Despite the name of the bookshop, though, there are no cats to be found within—as Kobari explains, even though he likes cats and used to keep one, he did not want Hiruneko to be a place that people visit because there are cats around. Instead, because he wants people to become more interested in books, he has taken to using the shop as a gallery to showcase works by artists and authors, as well as selling sundry goods from Nordic countries. He believes that such experiences, which lead to encounters with authors and books for those who visit the shop, are things that traditional brick-and-mortar bookshops can provide, unlike online retailers.

 

The interior of Hiruneko Books, a very cosy bookstore. (Image credit: Hiruneko Books / Kobari Takashi)

 

While the rest of the collection in his shop contains a wide range of books, it is his corner devoted to cat books that sets it apart from other book stores—from picture books to essay compilations, photo books and magazines, there are all sorts of publications guaranteed to satisfy any cat lover. There is even a picture book from Kobari’s own label, Hiruneko Label, with Kobari planning to release more books in the future.

 

Even though print media has been on a decline for a while, with many printing houses and magazine publishers either suspending, or closing down entirely, it is heartening to see individuals like Kobari still try their hand at making bookshops succeed in an effort to conserve reading culture. He has expanded  to a larger shop in April this year and is widening the range of books he carries, so hopefully there will be more cat-related tomes to satisfy the cat lovers in all of us!

 

A cat prowling the steps leading to Yanaka Ginza. (Image credit: Tokutomi Masaki / CC BY-NC 2.0)

 

As a side note, the Yanesen area is also known for being a cat area, and one is sure to encounter many felines basking in the sun or on their daily prowl while exploring the many back avenues. For those who would like to explore what an old-school shopping street frequented by locals looks like, Yanaka Ginza (谷中銀座) is right up your alley, with its many small shops selling daily necessities and food still frequented by residents, a sure sign that this place is not catering only to tourists. If the weather is hot and you feel like you need something cold, swing by Himitsu-dō (ひみつ堂), a kakigori (かき氷) place known for their finely shaved ice that uses natural ice from Nikko (日光) in Tochigi (栃木県 Tochigi-ken), as well as a wide selection of sauces made in-house and only from the best of fruits! The queues are very long in summer, and queue number tickets are usually all issued by noon, so you will have to plan quite a bit if you would like to enjoy their shaved ice! There is also the YANESEN Tourist Information and Culture Center to visit if you would like to find out more about what can be found in the area, or if you would like to experience traditional Japanese culture such as the tea ceremony (茶道 sadō) and ikebana (生花) flower arranging.

 

Hiruneko Books (ひるねこBOOKS)
Address: 2-1-14-101 Yanaka, Taito-ku, Tokyo, 110-0001
Nearest station: Nezu Station (根津駅), JR Nippori Station (JR日暮里駅)
TEL: +81-70-3107-6169

Writer’s note: Hiruneko Books has ceased operations at its old address as of 29 March, and has reopened at a new location a stone’s throw away (100m) on 22 April. The new address is: 2-5-22-101 Yanaka, Taito-ku, Tokyo, 110-0001. (Information correct as of 11 April 2021.)

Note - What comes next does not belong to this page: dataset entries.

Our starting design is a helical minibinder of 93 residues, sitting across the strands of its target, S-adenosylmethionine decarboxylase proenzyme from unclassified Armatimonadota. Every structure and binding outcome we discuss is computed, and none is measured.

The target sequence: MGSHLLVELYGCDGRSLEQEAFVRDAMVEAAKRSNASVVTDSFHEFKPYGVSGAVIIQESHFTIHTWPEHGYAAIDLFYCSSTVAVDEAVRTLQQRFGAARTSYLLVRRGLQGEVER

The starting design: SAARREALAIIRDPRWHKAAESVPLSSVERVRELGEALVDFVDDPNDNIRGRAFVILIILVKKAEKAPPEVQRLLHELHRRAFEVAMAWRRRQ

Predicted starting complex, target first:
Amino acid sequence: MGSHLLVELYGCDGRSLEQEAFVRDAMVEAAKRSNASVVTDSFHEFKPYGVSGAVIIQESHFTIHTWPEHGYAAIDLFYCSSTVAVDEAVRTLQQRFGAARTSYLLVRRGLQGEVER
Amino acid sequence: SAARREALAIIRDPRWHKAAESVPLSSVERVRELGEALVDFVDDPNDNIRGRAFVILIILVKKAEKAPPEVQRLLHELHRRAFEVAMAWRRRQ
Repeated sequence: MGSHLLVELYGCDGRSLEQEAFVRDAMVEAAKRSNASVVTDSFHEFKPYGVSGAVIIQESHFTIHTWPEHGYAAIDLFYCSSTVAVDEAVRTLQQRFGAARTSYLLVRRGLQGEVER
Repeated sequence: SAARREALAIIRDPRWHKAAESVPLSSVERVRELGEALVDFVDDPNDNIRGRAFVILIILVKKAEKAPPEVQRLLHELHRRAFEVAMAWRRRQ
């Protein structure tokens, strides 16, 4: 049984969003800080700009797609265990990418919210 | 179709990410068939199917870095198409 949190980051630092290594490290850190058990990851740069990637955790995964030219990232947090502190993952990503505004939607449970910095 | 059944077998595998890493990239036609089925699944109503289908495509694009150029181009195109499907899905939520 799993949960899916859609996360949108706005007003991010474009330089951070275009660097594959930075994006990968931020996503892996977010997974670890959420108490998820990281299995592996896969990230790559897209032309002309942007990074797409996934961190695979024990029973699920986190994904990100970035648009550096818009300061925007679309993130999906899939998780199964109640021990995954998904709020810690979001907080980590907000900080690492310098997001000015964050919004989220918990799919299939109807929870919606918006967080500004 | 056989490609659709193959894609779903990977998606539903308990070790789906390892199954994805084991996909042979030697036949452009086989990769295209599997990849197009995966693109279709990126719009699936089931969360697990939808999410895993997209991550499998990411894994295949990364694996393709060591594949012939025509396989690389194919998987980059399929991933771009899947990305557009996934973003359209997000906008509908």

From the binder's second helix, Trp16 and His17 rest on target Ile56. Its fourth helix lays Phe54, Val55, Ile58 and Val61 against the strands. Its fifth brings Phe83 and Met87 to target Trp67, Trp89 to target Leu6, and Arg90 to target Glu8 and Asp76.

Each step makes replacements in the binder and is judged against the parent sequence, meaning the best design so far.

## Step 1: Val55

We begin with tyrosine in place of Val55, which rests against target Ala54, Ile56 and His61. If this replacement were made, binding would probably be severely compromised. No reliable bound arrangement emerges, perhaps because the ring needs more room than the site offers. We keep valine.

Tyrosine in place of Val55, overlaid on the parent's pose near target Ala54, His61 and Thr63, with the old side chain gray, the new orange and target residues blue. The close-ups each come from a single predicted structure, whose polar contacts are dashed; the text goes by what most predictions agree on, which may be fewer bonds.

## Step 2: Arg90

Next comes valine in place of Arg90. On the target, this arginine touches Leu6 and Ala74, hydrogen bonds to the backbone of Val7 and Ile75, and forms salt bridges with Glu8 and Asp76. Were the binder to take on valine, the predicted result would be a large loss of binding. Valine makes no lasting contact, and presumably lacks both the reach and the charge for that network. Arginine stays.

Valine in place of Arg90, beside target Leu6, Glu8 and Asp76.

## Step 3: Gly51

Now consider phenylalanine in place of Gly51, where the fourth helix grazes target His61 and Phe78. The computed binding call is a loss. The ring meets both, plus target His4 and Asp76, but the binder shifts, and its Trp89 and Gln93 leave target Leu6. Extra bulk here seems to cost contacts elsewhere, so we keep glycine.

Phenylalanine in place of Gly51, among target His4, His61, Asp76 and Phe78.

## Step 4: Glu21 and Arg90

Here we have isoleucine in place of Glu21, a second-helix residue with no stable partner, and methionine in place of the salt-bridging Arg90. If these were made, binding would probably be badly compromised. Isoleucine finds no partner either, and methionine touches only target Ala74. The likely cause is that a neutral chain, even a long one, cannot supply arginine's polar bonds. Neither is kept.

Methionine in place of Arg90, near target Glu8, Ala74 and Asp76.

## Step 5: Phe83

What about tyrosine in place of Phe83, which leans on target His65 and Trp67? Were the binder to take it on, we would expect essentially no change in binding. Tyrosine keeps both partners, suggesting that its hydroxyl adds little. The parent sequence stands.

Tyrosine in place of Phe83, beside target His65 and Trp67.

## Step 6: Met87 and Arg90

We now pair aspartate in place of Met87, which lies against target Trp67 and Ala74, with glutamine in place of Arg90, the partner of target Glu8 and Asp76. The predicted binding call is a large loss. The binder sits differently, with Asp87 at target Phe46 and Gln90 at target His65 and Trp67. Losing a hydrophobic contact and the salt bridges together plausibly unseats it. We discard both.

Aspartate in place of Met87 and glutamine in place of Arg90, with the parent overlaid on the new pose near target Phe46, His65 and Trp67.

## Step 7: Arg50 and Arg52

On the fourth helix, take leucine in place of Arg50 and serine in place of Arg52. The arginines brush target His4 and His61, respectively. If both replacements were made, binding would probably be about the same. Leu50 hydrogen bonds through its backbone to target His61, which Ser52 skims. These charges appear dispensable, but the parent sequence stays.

Hiruneko Books is a short 6-minute walk from Nezu Station. Alternatively, it is a 15-minute walk from JR Nippori Station, which serves the JR Yamanote, Keihin-Tohoku and Joban Lines, all of which link to Ueno, Shinagawa, and Tokyo.

 

Closing

It is an understatement to say that the Japanese love their cats—not only have cats surpassed dogs in terms of the numbers of them being kept as pets, there are many, many places in the country dedicated to these furry felines. The four introduced over these two parts are but a small sample of what can be found in Japan—when the time comes when we can all travel to Japan again, and hopefully you will not only explore these places, but also find one or two of your own!